The issues facing Tshwane at the moment illuminates how the DA-led administration submitted to the Economic Freedom Fighters in order to gain power. Briefly.co.za explores how teaming up to garner a majority has worked in the favor of the EFF.
Solly Msimanga, the Democratic Alliance mayor of the City of Tshwane, recently resigned from office, saying he wants to focus on his position as the party's candidate for premiership in Gauteng for the upcoming elections.
Up until that point, Msimanga had been leading a diversified government . No party had secured a majority vote and the DA had come to an agreement with various parties including the UDM, COPE, FF+ and the ACDP in order to garner control.
In a surprising move, the EFF had agreed to support the DA, on the condition that the budget was focused on alleviating poverty. This had been crucial in order for the DA to secure this position, and it would become evident at a later stage.

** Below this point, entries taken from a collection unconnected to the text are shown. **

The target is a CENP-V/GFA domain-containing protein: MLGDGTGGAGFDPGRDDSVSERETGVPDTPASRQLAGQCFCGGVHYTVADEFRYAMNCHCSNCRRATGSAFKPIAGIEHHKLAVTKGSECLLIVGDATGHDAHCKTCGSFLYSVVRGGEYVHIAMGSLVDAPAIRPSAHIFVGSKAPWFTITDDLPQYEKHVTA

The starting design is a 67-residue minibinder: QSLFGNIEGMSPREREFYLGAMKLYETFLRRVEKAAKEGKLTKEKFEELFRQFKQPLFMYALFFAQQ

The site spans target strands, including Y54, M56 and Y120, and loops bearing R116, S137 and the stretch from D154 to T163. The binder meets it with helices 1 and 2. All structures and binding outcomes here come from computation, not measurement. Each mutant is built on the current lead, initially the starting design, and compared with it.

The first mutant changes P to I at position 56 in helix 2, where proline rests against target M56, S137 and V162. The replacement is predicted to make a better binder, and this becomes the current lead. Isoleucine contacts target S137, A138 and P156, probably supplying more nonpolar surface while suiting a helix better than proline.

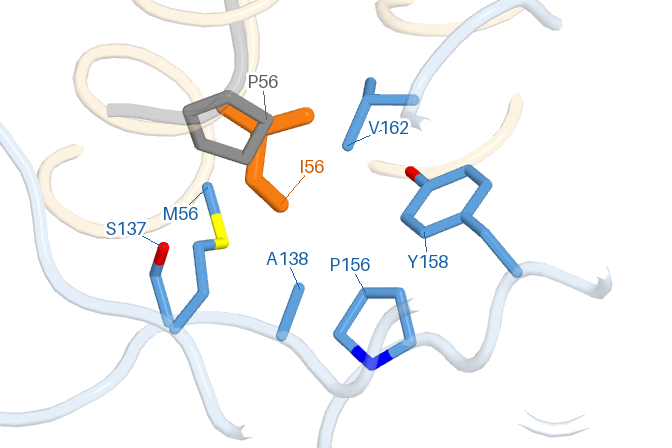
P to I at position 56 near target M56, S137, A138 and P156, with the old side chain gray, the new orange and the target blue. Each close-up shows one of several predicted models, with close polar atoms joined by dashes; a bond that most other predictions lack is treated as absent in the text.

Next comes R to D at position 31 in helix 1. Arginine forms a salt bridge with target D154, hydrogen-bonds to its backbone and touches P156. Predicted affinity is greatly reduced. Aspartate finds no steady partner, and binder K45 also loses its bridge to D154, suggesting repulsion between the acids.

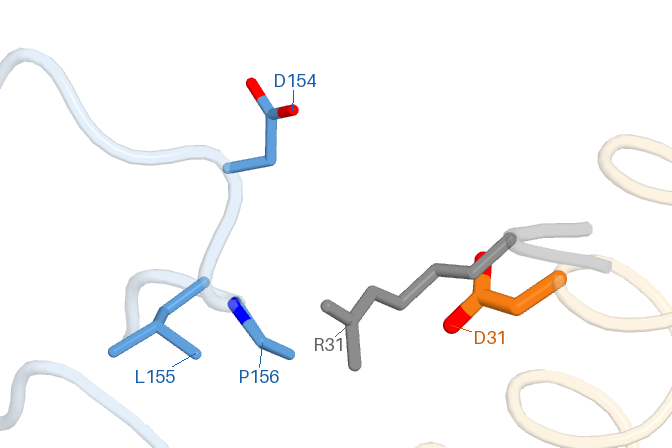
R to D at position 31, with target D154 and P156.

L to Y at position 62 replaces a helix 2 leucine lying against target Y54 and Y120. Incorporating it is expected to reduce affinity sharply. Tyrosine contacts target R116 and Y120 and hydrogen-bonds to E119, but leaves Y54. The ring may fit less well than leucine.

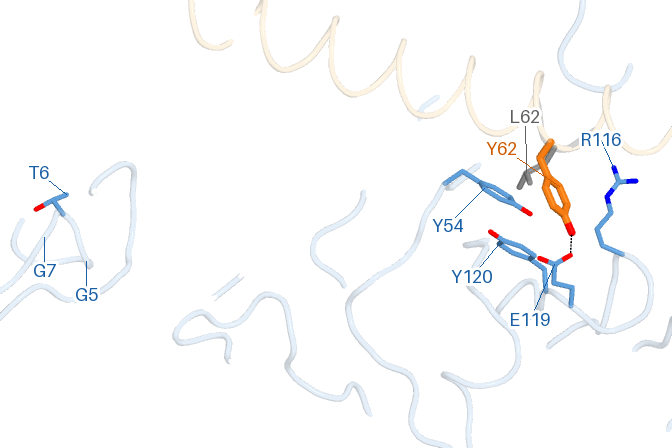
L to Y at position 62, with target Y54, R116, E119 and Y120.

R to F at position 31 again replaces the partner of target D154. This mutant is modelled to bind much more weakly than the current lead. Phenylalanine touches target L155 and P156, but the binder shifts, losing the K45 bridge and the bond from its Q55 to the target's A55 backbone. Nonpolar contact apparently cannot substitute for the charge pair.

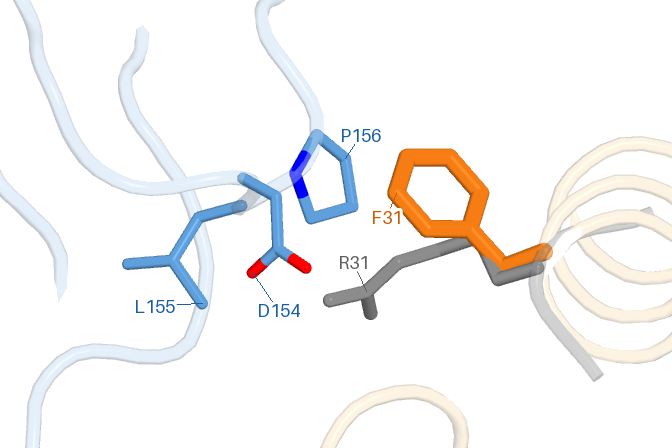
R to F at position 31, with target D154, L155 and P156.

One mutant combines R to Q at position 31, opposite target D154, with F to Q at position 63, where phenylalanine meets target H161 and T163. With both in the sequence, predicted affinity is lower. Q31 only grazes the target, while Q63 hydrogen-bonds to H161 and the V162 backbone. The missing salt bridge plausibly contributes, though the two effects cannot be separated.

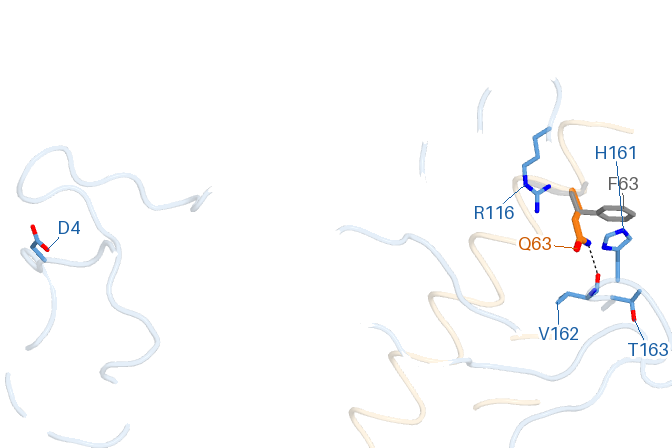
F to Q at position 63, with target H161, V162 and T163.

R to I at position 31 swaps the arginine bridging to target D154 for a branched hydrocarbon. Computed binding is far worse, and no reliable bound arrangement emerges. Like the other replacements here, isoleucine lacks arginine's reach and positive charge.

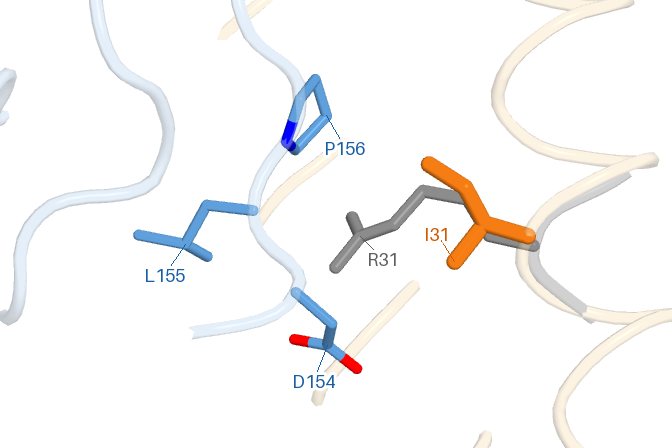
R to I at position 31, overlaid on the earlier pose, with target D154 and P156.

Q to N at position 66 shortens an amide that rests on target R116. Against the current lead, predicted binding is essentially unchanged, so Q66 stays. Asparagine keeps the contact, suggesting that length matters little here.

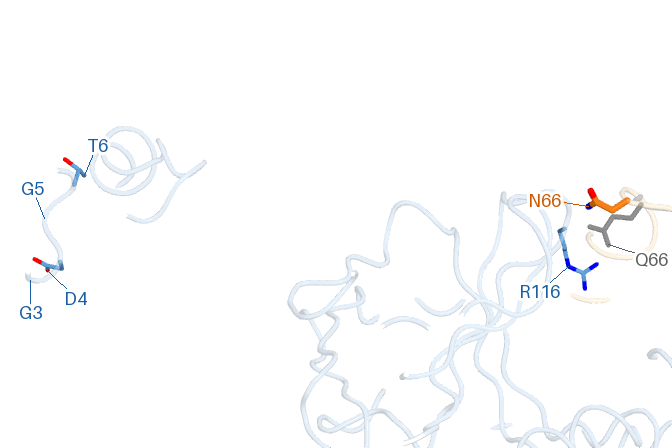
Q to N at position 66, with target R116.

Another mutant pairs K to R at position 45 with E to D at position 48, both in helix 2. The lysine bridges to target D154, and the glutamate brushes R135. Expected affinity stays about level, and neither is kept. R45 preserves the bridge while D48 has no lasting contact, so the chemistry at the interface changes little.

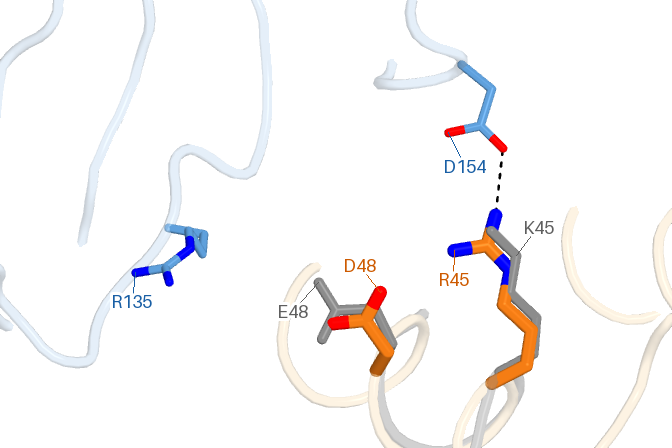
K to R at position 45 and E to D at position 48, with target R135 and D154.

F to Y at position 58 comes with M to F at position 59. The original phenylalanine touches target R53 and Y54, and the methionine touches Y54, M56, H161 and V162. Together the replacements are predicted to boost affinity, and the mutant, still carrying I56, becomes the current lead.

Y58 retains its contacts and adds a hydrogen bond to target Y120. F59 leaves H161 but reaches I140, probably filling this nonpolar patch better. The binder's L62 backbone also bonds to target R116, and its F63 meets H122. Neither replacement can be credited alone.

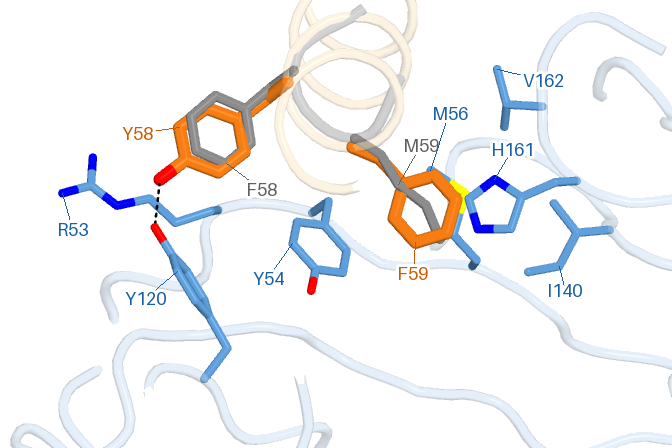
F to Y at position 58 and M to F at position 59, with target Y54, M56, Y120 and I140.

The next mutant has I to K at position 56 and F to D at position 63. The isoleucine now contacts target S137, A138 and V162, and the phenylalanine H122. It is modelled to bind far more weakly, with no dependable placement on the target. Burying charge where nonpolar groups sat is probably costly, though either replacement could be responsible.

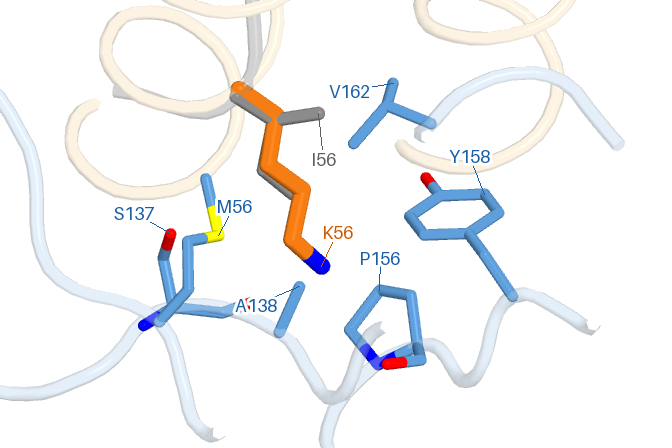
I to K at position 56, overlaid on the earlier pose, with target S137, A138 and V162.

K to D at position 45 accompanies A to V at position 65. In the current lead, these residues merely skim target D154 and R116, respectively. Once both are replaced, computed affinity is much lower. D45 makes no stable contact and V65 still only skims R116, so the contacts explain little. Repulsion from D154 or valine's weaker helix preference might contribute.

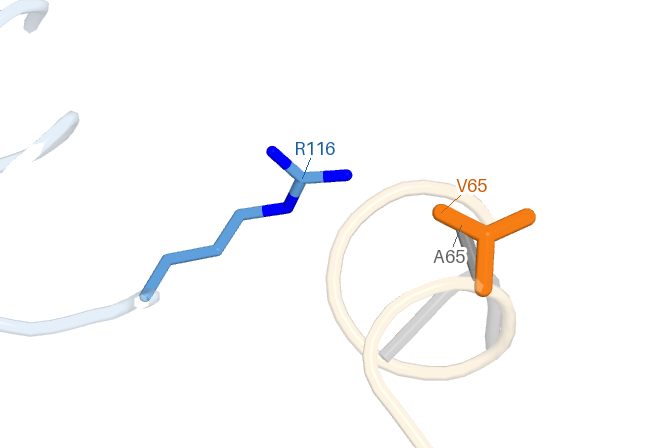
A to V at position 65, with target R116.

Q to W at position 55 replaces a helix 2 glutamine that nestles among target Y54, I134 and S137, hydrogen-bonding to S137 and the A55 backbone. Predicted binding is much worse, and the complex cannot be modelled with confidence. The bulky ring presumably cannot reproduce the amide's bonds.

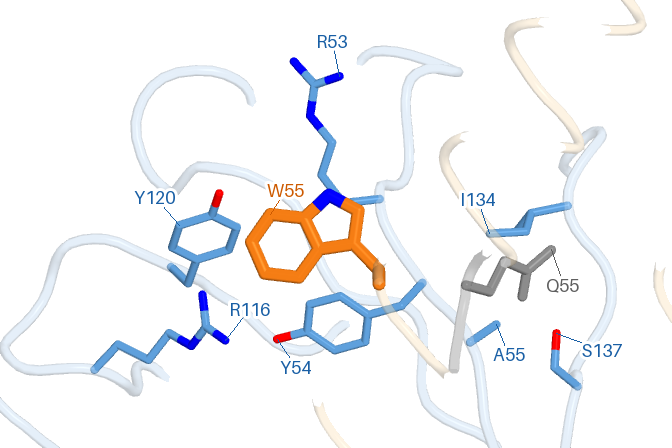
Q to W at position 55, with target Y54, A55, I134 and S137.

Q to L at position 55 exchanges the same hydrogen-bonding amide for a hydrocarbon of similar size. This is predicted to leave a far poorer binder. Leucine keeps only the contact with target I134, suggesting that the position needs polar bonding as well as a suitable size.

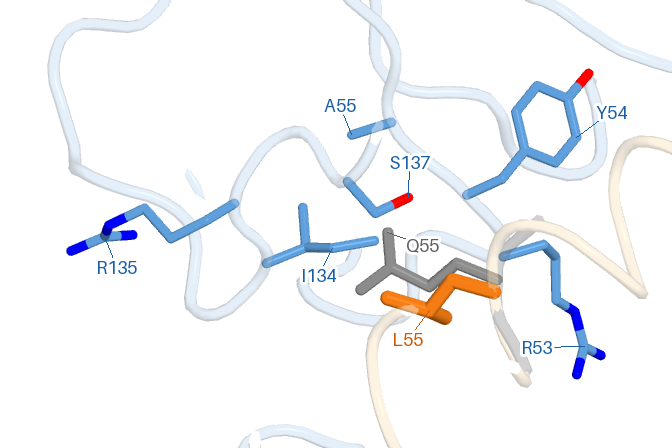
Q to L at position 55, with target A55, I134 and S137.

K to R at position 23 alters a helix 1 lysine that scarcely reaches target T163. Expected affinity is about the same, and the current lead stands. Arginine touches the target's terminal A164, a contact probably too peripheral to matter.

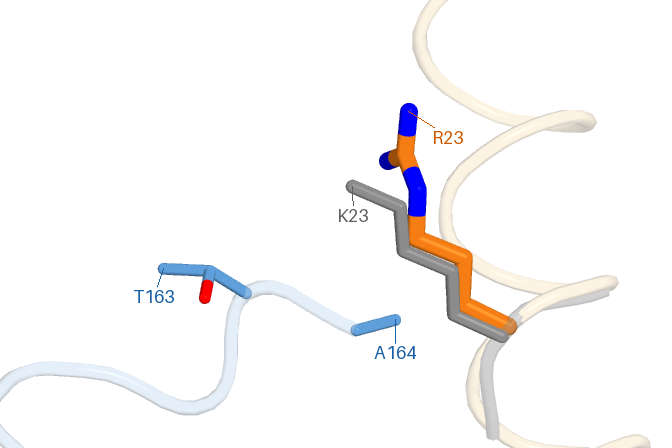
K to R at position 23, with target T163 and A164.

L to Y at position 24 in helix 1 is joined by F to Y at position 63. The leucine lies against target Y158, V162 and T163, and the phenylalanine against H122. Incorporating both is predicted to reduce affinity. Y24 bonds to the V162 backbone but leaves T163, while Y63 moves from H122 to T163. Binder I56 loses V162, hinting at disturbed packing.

The DA had moved in to govern and expectations of the party were at an all time high. The most pressing matter on the agenda had been the irregular contract with PEU Capital Partners, which had been a huge part of the DA's campaign ahead of the elections.The smart meter contract was deemed unaffordable, even by the ANC, at almost R4 million a day.
However, Moneyweb had recently reported that the city continues to pay PEU millions on a daily basis. This comes in spite of a court order put in place during October 2018, ordering the city to put an end to the financial strain and boot the supplier.
The party has pointed the finger at administration, saying councilors aren't involved at that level.
Leaders in the DA regularly voice their concerns over officials they deem to be ANC employees intent on sabotaging the opposition led government.
Msimanga and the city manager he had appointed, Dr Moeketsi Mosola, were at odds with each other. Mosola had ties with Agang SA when he had been brought on board, but further than that had no government experience at a local level.
The mayor has attempted to suspend Mosola after the irregular GladAfrica tender, but both the ANC and EFF had teamed up to block this move.
The municipal council holds the power, as far as employees are concerned, and is tasked with ensuring the city manager complies with his obligations.
In a nutshell, the DA-led city government is obliged to the EFF and powerless against the ANC.
This leaves the Democratic Alliance in Tshwane at a crossroads. Either it can continue to hemorrhage millions a day or it can go to court and have the council's decision overturned.
The court route depends on the party being able to prove Mosola did something illegal. However, should the DA linger too long before making a decision, it risks involvement from the ANC-led national government.
Professor Steven Friedman, political analyst, says he was intrigued by the EFF's move to support the DA, at least with no transparent pay off.
However, Friedman says that time has revealed the EFF has gained control of the tender processes, a more logical pay off for seeming submission.
The professor points out that the DA can boot Mosola, but cannot remain in power while it does so.
According to Friedman this lack of transparency among the parties can lead to a situation where services suffer in favor of these agreements, which are more about sharing the power than about the people.
So how has the DA in Tshwane gotten away with this failure to take accountability? According to Friedman, its simple: these isn't enough pressure on the party to act: “Politicians respond to pressure.”